G. Theuerer: Es gibt unterschiedliche Angriffsszenarien, gegen die sich die Unternehmen schützen müssen. Schadsoftware kann über diverse Wege eingeschleust werden, wie zum Beispiel als Dateianhang von E-Mails, als versteckter Anhang von Gratis-Downloads oder bösartigen Makros innerhalb von Dokumenten. Auch der einfache Aufruf von Webseiten mit präparierten Werbebannern kann den Computer infizieren. Außerdem entwickelt sich die Schadsoftware ständig weiter, sodass es immer wieder neue komplexere Sorten gibt.

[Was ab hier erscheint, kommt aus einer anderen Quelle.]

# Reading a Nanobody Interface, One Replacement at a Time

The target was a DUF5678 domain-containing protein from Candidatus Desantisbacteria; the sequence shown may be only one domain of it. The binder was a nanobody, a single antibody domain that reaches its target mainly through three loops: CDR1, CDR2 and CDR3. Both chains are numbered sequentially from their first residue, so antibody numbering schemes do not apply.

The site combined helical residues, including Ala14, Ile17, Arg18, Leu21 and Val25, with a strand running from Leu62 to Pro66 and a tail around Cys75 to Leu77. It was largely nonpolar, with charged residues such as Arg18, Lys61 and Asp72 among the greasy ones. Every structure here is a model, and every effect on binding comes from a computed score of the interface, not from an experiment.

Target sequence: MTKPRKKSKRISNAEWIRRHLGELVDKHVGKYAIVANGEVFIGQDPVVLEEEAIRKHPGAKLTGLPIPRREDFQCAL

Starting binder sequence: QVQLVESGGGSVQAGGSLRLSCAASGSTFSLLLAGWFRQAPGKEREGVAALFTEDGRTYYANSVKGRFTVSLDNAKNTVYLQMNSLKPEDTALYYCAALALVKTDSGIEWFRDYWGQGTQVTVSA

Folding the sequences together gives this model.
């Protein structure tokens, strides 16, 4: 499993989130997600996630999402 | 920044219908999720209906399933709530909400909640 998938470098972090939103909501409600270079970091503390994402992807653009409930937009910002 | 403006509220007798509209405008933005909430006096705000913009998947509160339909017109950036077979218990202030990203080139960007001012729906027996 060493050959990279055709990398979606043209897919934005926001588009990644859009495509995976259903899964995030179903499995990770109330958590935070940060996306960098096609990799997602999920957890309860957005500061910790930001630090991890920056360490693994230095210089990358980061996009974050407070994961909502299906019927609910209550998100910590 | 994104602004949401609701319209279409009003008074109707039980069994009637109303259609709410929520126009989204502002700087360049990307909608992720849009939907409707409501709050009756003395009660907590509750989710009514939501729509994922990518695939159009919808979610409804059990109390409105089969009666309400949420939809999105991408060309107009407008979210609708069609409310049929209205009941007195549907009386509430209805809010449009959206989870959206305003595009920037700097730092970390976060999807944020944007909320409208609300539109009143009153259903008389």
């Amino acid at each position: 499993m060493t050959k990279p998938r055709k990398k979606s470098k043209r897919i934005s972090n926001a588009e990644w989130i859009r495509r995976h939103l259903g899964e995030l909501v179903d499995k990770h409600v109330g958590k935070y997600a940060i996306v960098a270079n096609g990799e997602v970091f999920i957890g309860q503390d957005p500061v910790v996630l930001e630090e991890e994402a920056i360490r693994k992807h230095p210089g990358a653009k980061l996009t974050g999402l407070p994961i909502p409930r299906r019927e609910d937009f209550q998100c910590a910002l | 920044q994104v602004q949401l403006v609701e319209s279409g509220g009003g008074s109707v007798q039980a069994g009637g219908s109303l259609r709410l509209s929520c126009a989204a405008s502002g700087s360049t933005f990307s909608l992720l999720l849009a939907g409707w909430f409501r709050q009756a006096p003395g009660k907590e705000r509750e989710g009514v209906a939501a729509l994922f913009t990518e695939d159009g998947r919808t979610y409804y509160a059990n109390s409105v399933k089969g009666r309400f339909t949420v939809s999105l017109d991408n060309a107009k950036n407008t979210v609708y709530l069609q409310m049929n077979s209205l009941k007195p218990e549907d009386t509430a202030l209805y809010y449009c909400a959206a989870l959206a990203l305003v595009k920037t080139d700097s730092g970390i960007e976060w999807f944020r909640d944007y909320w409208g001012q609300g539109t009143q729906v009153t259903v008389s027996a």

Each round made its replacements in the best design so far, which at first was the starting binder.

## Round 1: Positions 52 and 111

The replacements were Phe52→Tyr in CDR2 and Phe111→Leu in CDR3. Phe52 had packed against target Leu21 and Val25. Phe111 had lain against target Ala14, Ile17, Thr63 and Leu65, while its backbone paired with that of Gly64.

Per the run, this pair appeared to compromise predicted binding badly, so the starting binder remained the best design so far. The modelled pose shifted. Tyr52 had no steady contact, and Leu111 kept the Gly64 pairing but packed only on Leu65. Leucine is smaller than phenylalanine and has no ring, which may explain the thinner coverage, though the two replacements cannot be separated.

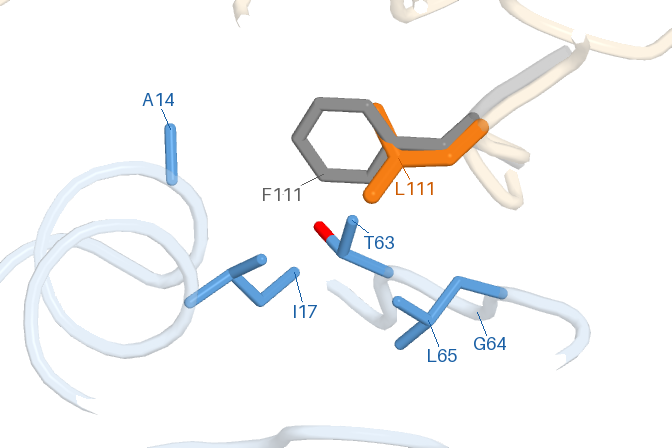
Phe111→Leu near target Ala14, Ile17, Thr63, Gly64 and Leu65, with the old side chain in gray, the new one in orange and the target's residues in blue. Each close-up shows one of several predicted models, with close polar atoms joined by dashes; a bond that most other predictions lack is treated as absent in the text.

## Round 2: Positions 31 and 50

Gerade bei großen Firmen, die zusätzlich noch Teil der kritischen Infrastruktur sind, lohnt sich ein Angriff, weil sich dieser auch entsprechend auswirkt. Neben finanziellen Aspekten könnten auch politische Interessen auf die Auswahl der Ziele einen Einfluss haben.
Von Hackingangriffen, die tief in die Funktionsfähigkeit eingreifen, sind scheinbar immer mehr Unternehmen betroffen. Wie oft werden die Systeme von Unternehmen in der heutigen Zeit angegriffen und was sollten sie tun, um dies zu vermeiden, beziehungsweise bestmöglich vorbereitet zu sein?
G. Theuerer: Das ist schwer zu beantworten. Laut einer Bitkom-Studie haben Cyberangriffe in 2021 bei 87 % der Unternehmen in Deutschland einen Schaden verursacht. Seit 2019 sind die Schäden durch Erpressung und den damit verbundenen Ausfall von Systemen oder der Störung von Betriebsabläufen um 358 % gestiegen.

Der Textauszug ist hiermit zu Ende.